Serotonin (5-HT), a neurotransmitter in the central nervous system, is involved in the regulation of a variety of behavioural and visceral functions, including mood, anxiety, aggression, gastrointestinal motility and vascular resistance. Serotonergic activity appears to be involved in many physiological functions (sleep, appetite, pain, etc.) as well as in pathological conditions such as anxiety, depression and schizophrenia (10, 11). 5-HT plays an important role in migraine pathophysiology (12–15). Evidence has been found for lower plasma levels of 5-HT between migraine attacks and contemporary treatment is most effective using triptans which are highly selective agonists of 5HT1B and 5HT1D receptors (16, 17). The comorbidity of migraine and psychiatric disorders such as depression and anxiety (18) may be explained by a common dysfunction in the serotoninergic system.

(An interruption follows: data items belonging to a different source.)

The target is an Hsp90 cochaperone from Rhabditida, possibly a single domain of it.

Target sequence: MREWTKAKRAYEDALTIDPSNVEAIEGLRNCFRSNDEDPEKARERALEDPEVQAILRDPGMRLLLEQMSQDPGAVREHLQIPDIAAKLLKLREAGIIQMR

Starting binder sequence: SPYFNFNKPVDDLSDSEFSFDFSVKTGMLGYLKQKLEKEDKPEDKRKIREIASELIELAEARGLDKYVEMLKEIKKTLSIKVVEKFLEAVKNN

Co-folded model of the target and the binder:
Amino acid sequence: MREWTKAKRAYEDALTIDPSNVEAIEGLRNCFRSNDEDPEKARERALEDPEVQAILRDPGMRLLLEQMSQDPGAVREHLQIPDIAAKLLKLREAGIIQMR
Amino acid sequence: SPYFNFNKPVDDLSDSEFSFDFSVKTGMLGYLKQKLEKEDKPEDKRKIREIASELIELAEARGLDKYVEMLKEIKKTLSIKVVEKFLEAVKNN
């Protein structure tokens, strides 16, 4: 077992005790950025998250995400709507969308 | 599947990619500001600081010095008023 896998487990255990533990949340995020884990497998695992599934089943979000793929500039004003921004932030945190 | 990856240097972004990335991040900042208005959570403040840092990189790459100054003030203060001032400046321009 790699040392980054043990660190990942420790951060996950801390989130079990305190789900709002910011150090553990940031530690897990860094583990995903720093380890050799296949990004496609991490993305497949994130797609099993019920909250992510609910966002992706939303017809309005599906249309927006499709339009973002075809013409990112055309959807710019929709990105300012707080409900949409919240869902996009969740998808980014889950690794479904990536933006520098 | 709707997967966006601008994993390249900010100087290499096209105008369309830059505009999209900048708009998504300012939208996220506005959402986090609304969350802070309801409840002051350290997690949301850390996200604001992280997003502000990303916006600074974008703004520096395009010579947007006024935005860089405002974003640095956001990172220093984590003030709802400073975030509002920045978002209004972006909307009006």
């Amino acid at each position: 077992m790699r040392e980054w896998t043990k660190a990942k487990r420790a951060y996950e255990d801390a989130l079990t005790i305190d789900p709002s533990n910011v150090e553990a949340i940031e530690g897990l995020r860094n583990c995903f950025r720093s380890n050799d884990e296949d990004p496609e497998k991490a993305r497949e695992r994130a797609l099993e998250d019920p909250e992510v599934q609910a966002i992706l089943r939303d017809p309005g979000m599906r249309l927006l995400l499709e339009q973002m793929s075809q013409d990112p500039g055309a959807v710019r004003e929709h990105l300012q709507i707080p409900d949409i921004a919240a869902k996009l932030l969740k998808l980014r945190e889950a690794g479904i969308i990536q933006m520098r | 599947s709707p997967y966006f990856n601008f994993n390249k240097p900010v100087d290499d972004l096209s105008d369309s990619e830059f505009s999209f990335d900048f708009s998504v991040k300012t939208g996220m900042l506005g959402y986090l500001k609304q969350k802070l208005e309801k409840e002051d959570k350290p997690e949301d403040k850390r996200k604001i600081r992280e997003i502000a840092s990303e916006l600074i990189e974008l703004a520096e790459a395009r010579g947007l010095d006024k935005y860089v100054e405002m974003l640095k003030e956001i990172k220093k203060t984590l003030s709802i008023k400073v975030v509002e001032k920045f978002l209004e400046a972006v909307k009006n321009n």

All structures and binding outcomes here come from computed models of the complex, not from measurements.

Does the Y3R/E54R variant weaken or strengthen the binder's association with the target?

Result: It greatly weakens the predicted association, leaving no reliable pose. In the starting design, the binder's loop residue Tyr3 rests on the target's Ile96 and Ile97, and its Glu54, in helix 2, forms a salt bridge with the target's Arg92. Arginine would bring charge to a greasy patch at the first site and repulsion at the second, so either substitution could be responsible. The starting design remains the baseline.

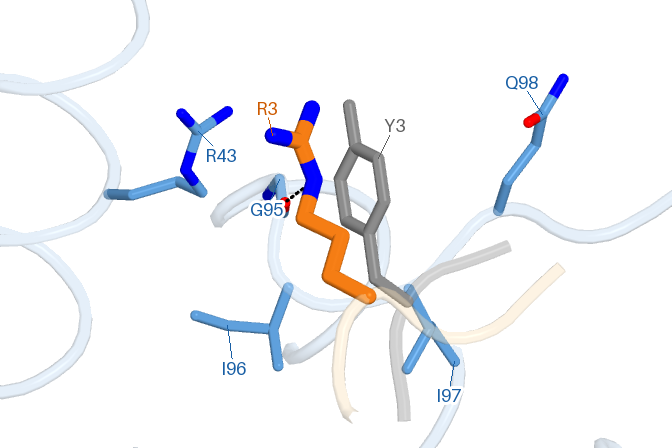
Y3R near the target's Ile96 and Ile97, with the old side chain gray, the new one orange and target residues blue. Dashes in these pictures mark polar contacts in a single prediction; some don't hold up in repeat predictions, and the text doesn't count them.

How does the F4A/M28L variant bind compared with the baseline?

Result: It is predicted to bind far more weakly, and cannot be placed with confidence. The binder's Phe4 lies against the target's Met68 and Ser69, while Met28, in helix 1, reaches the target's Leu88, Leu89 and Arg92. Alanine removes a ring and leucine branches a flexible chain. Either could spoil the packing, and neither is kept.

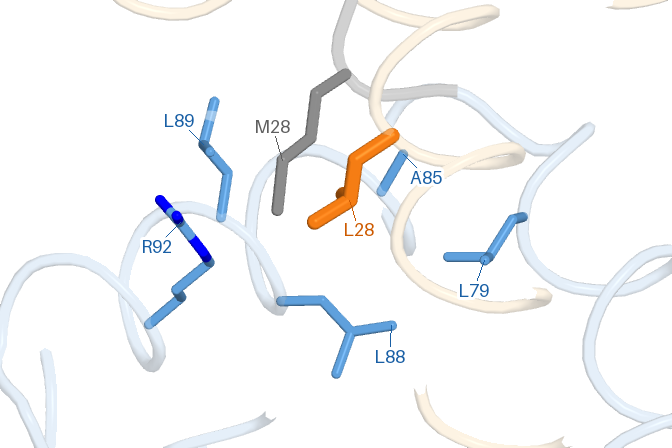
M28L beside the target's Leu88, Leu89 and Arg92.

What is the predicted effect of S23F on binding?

Thus, the 5-HT transporter (5-HTT) gene is regarded as a good candidate for migraine. The most commonly studied susceptibility loci of the 5-HTT gene are two variable numbers of tandem repeats (VNTR): (i) a 44-base pair insertion/deletion within the promoter region, termed the 5-HTT gene-linked polymorphic region (5-HTTLPR), with two allelic forms, the long variant (L) and the short variant (S), and (ii) a VNTR in the second intron (intron 2 VNTR) with three alleles (Stin2.9, Stin2.10 and Stin2.12). Both of these VNTRs are functional, with the S allele of the 5-HTTLPR having lower transcriptional activity (10, 19, 20) and the intron 2 VNTR having differential enhancer activity (21).
So far, 12 studies on 5-HTT polymorphisms in migraine are available (Table 1). All but one linkage study (22) used a case–control design and the total number of patients included ranged between 52 and 296, with a mean (± SD) of 130 ± 70 (MoA 29–173, 94 ± 47; MA 10–96, 52 ± 36). Nine of the studies analysed MoA and MA separately, the others did not. The 5-HTTLPR was examined in eight studies and the intron 2 VNTR in six. Three studies analysed both functional 5-HTT VNTR polymorphisms and four examined in addition the association between genetic markers and clinical data (23–26).
Studies on 5-HTT polymorphisms in migraine
M, Migraine; MoA, migraine without aura; MA, migraine with aura; MVA, migraine with severe vomiting and abdominal pain; Co, controls; Co2, unaffected relatives as second control group; 5-httpLR, 5-HT transporter gene linked polymorphic region; VNTR, variable numbers of tandem repeat; S, short allele of the 5-httpLR; s/s, genotype; 10, Stin2.10 allele; 12, Stin2.12 allele of the intron 2 VNTR; 10/12, 12/12, genotypes.
Findings as reported by the authors, no correction for multiple testing in any study; χ2 test results (P-values not reported).
The 5-HTTLPR S allele and the s/s genotype, respectively, were associated with migraine in three of the eight studies (Table 1) (24, 27, 28). Two of these studies (24, 27) found a specific association with MA. Correlating genetic and clinical findings revealed negative results, with a single exception, i.e. a higher migraine frequency in s/s carriers (Table 1) (25). In addition, there was no association between platelet 5-HT concentration and 5-HTTLPR variants in one study (29). Regarding the intron 2 VNTR, four studies (26, 30–32) have revealed a few, but conflicting, statistically significant results (Table 1) and two (33, 34) have shown no significant difference from controls.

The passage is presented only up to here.